• **ACTIVITY**: Ignoring every picture, transcribe the data in full as it stands.

%%

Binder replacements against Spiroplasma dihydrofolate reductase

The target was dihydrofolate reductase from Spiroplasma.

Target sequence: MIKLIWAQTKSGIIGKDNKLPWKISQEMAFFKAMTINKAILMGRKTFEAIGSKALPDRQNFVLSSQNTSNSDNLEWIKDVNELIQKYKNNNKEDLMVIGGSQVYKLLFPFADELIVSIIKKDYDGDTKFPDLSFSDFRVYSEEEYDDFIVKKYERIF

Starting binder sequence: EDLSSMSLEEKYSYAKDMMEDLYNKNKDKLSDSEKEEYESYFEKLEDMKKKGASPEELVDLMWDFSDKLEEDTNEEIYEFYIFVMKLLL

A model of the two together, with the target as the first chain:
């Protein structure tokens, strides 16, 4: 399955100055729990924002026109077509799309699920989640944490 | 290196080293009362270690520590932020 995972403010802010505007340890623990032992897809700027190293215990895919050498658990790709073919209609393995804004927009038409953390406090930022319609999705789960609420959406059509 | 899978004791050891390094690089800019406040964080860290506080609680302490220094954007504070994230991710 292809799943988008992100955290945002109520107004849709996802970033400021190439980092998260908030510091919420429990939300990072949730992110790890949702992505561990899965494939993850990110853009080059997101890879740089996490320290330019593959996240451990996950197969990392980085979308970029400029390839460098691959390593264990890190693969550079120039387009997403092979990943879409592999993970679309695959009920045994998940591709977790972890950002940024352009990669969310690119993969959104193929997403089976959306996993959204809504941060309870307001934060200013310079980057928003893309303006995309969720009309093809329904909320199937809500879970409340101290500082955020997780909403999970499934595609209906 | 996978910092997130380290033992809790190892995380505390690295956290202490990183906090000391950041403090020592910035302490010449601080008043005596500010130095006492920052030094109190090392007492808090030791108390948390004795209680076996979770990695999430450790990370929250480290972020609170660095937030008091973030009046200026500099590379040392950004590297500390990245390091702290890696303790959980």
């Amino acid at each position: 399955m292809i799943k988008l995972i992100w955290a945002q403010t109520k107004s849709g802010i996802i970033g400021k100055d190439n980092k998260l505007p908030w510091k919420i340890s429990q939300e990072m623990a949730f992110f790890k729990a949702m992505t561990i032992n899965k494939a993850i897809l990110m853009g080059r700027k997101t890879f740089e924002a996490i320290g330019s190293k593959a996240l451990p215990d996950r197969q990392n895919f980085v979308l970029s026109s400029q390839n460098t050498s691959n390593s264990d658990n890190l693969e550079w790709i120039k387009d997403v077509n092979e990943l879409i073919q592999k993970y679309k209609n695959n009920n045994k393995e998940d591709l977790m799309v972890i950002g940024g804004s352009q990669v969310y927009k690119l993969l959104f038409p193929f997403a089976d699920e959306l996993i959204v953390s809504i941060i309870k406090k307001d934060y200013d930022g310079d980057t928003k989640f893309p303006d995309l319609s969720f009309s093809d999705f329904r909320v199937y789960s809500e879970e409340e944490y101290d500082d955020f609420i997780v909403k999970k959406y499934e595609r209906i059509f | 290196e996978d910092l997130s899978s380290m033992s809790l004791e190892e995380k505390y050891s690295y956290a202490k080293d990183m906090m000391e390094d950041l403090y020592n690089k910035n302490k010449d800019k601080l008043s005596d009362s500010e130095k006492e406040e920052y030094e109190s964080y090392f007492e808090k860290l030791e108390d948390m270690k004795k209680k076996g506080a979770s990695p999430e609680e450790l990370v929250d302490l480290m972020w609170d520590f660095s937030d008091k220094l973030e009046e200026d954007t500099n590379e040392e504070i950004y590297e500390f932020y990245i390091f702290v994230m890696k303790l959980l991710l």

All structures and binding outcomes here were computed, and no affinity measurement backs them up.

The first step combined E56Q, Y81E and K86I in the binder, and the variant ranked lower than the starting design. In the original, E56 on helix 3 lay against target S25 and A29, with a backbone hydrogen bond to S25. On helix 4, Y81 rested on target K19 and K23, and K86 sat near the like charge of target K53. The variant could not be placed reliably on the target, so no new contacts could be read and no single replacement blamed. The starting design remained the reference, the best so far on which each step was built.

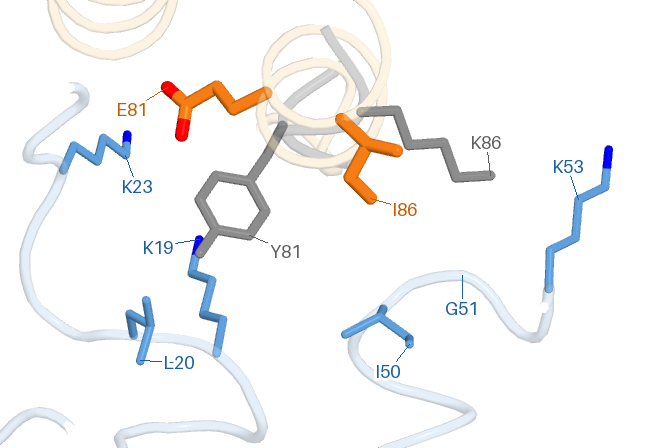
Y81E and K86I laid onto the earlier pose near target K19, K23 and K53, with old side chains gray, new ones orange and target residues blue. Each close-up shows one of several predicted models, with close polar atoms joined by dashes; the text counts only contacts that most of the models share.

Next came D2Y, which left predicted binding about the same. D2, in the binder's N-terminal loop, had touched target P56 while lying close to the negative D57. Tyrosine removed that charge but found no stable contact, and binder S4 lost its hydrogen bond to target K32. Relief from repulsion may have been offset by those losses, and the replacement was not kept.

%%

• **RESPONSE**:
Binder replacements against Spiroplasma dihydrofolate reductase

The target was dihydrofolate reductase from Spiroplasma.

Target sequence: MIKLIWAQTKSGIIGKDNKLPWKISQEMAFFKAMTINKAILMGRKTFEAIGSKALPDRQNFVLSSQNTSNSDNLEWIKDVNELIQKYKNNNKEDLMVIGGSQVYKLLFPFADELIVSIIKKDYDGDTKFPDLSFSDFRVYSEEEYDDFIVKKYERIF

Starting binder sequence: EDLSSMSLEEKYSYAKDMMEDLYNKNKDKLSDSEKEEYESYFEKLEDMKKKGASPEELVDLMWDFSDKLEEDTNEEIYEFYIFVMKLLL

A model of the two together, with the target as the first chain:
């Protein structure tokens, strides 16, 4: 399955100055729990924002026109077509799309699920989640944490 | 290196080293009362270690520590932020 995972403010802010505007340890623990032992897809700027190293215990895919050498658990790709073919209609393995804004927009038409953390406090930022319609999705789960609420959406059509 | 899978004791050891390094690089800019406040964080860290506080609680302490220094954007504070994230991710 292809799943988008992100955290945002109520107004849709996802970033400021190439980092998260908030510091919420429990939300990072949730992110790890949702992505561990899965494939993850990110853009080059997101890879740089996490320290330019593959996240451990996950197969990392980085979308970029400029390839460098691959390593264990890190693969550079120039387009997403092979990943879409592999993970679309695959009920045994998940591709977790972890950002940024352009990669969310690119993969959104193929997403089976959306996993959204809504941060309870307001934060200013310079980057928003893309303006995309969720009309093809329904909320199937809500879970409340101290500082955020997780909403999970499934595609209906 | 996978910092997130380290033992809790190892995380505390690295956290202490990183906090000391950041403090020592910035302490010449601080008043005596500010130095006492920052030094109190090392007492808090030791108390948390004795209680076996979770990695999430450790990370929250480290972020609170660095937030008091973030009046200026500099590379040392950004590297500390990245390091702290890696303790959980």
């Amino acid at each position: 399955m292809i799943k988008l995972i992100w955290a945002q403010t109520k107004s849709g802010i996802i970033g400021k100055d190439n980092k998260l505007p908030w510091k919420i340890s429990q939300e990072m623990a949730f992110f790890k729990a949702m992505t561990i032992n899965k494939a993850i897809l990110m853009g080059r700027k997101t890879f740089e924002a996490i320290g330019s190293k593959a996240l451990p215990d996950r197969q990392n895919f980085v979308l970029s026109s400029q390839n460098t050498s691959n390593s264990d658990n890190l693969e550079w790709i120039k387009d997403v077509n092979e990943l879409i073919q592999k993970y679309k209609n695959n009920n045994k393995e998940d591709l977790m799309v972890i950002g940024g804004s352009q990669v969310y927009k690119l993969l959104f038409p193929f997403a089976d699920e959306l996993i959204v953390s809504i941060i309870k406090k307001d934060y200013d930022g310079d980057t928003k989640f893309p303006d995309l319609s969720f009309s093809d999705f329904r909320v199937y789960s809500e879970e409340e944490y101290d500082d955020f609420i997780v909403k999970k959406y499934e595609r209906i059509f | 290196e996978d910092l997130s899978s380290m033992s809790l004791e190892e995380k505390y050891s690295y956290a202490k080293d990183m906090m000391e390094d950041l403090y020592n690089k910035n302490k010449d800019k601080l008043s005596d009362s500010e130095k006492e406040e920052y030094e109190s964080y090392f007492e808090k860290l030791e108390d948390m270690k004795k209680k076996g506080a979770s990695p999430e609680e450790l990370v929250d302490l480290m972020w609170d520590f660095s937030d008091k220094l973030e009046e200026d954007t500099n590379e040392e504070i950004y590297e500390f932020y990245i390091f702290v994230m890696k303790l959980l991710l």

All structures and binding outcomes here were computed, and no affinity measurement backs them up.

The first step combined E56Q, Y81E and K86I in the binder, and the variant ranked lower than the starting design. In the original, E56 on helix 3 lay against target S25 and A29, with a backbone hydrogen bond to S25. On helix 4, Y81 rested on target K19 and K23, and K86 sat near the like charge of target K53. The variant could not be placed reliably on the target, so no new contacts could be read and no single replacement blamed. The starting design remained the reference, the best so far on which each step was built.

Y81E and K86I laid onto the earlier pose near target K19, K23 and K53, with old side chains gray, new ones orange and target residues blue. Each close-up shows one of several predicted models, with close polar atoms joined by dashes; the text counts only contacts that most of the models share.

Next came D2Y, which left predicted binding about the same. D2, in the binder's N-terminal loop, had touched target P56 while lying close to the negative D57. Tyrosine removed that charge but found no stable contact, and binder S4 lost its hydrogen bond to target K32. Relief from repulsion may have been offset by those losses, and the replacement was not kept.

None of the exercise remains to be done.